* Dataset entries

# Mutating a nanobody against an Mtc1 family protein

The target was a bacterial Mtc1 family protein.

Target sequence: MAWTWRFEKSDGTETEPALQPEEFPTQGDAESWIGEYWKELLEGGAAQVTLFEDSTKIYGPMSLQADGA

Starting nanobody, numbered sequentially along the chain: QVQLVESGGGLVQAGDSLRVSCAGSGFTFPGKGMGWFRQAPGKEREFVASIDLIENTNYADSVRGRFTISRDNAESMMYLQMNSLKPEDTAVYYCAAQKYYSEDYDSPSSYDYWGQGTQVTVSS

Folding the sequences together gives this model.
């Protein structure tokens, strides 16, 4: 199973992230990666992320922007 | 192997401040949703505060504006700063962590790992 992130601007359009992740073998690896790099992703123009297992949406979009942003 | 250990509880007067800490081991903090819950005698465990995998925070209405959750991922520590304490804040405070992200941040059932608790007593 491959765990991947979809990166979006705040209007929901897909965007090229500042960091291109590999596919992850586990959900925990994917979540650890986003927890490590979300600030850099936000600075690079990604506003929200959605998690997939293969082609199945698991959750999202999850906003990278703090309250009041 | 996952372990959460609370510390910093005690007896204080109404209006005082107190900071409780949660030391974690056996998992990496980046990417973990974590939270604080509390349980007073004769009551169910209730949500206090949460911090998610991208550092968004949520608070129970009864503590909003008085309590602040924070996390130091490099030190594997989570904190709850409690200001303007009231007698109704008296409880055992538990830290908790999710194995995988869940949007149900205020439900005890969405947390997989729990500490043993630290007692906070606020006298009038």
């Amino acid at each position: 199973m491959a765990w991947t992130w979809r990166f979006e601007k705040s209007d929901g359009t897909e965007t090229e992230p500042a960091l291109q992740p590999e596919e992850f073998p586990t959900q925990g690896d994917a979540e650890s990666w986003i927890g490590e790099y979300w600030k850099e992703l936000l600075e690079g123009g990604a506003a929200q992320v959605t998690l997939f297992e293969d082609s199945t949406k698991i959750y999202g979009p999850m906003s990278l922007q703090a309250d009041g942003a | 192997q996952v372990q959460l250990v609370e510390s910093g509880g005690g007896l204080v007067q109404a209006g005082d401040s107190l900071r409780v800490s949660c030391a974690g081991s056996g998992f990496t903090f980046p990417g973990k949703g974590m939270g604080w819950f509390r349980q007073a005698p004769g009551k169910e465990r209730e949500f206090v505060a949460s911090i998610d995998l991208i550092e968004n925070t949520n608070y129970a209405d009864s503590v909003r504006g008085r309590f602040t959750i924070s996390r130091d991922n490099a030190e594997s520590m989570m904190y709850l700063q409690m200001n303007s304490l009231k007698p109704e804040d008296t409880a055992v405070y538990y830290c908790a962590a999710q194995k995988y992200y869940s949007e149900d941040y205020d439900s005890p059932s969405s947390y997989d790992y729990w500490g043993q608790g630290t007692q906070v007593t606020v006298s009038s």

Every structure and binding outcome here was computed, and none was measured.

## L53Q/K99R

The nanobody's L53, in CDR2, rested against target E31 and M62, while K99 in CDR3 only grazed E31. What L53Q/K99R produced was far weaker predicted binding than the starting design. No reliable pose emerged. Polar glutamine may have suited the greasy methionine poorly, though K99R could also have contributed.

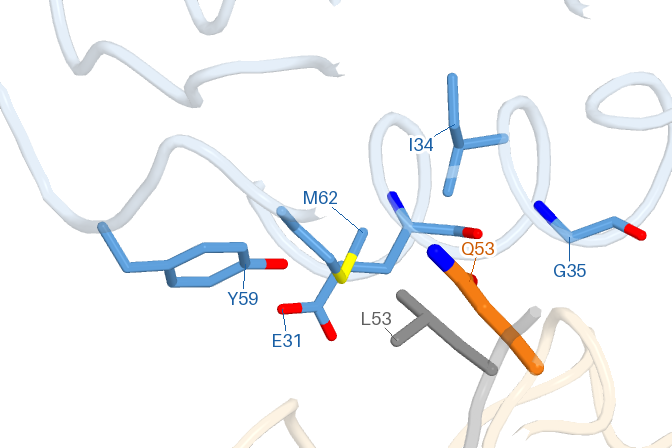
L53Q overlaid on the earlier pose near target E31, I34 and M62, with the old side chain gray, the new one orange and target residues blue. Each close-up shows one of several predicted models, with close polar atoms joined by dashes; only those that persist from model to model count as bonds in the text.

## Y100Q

...

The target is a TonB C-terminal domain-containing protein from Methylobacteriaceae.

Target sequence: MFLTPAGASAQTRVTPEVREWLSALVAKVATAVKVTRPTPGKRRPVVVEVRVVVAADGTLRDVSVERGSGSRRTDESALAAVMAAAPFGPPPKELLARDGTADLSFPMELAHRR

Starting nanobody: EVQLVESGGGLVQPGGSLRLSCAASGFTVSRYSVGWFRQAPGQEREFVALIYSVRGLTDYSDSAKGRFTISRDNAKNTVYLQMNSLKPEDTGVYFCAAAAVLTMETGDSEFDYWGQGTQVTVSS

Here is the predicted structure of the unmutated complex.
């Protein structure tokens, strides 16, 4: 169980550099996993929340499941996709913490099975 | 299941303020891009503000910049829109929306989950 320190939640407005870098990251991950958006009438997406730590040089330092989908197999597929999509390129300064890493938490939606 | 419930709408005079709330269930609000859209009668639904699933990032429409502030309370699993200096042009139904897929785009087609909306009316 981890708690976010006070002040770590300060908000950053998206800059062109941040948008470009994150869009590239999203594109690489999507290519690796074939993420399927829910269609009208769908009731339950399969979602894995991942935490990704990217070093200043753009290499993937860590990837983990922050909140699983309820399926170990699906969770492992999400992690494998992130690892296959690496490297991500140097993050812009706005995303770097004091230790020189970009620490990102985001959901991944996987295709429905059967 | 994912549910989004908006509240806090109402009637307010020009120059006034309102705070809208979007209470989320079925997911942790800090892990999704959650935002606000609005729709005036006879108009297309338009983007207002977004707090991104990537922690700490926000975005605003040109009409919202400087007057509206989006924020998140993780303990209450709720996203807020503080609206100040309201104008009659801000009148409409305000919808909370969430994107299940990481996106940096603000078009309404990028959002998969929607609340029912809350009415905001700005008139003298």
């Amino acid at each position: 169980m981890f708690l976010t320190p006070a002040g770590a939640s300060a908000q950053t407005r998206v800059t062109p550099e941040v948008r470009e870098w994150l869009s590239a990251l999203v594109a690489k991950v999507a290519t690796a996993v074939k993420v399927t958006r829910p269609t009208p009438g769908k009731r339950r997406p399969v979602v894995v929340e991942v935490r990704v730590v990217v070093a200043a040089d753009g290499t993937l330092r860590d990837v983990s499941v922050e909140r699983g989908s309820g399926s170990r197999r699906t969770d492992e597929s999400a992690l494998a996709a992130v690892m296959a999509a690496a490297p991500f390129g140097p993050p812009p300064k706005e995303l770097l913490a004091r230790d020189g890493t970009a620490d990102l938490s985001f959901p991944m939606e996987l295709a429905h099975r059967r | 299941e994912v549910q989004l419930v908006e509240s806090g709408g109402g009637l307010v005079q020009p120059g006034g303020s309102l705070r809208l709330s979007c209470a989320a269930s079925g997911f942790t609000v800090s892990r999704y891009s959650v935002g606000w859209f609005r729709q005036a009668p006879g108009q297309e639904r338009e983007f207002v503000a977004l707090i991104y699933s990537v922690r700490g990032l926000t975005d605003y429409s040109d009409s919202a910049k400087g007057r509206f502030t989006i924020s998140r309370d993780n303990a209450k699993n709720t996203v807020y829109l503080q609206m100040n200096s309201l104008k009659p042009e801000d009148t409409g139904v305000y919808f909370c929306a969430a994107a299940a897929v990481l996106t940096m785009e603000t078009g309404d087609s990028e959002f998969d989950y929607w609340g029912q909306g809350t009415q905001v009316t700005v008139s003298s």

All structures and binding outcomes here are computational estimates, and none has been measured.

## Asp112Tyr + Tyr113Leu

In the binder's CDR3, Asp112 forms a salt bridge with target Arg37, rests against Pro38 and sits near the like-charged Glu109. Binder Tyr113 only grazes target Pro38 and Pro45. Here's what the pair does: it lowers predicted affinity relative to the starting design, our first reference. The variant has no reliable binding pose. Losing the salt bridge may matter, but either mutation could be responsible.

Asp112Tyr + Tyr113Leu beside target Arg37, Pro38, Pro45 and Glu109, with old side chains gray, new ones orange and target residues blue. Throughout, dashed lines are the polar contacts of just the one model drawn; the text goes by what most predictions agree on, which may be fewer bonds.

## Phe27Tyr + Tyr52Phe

* Your goal
Please copy the lines in the records above between the one holding "Starting nanobody, numbered" and the one holding "Folding the sequences", inclusive, exactly and with no other line.

* Solution to this task
Starting nanobody, numbered sequentially along the chain: QVQLVESGGGLVQAGDSLRVSCAGSGFTFPGKGMGWFRQAPGKEREFVASIDLIENTNYADSVRGRFTISRDNAESMMYLQMNSLKPEDTAVYYCAAQKYYSEDYDSPSSYDYWGQGTQVTVSS

Folding the sequences together gives this model.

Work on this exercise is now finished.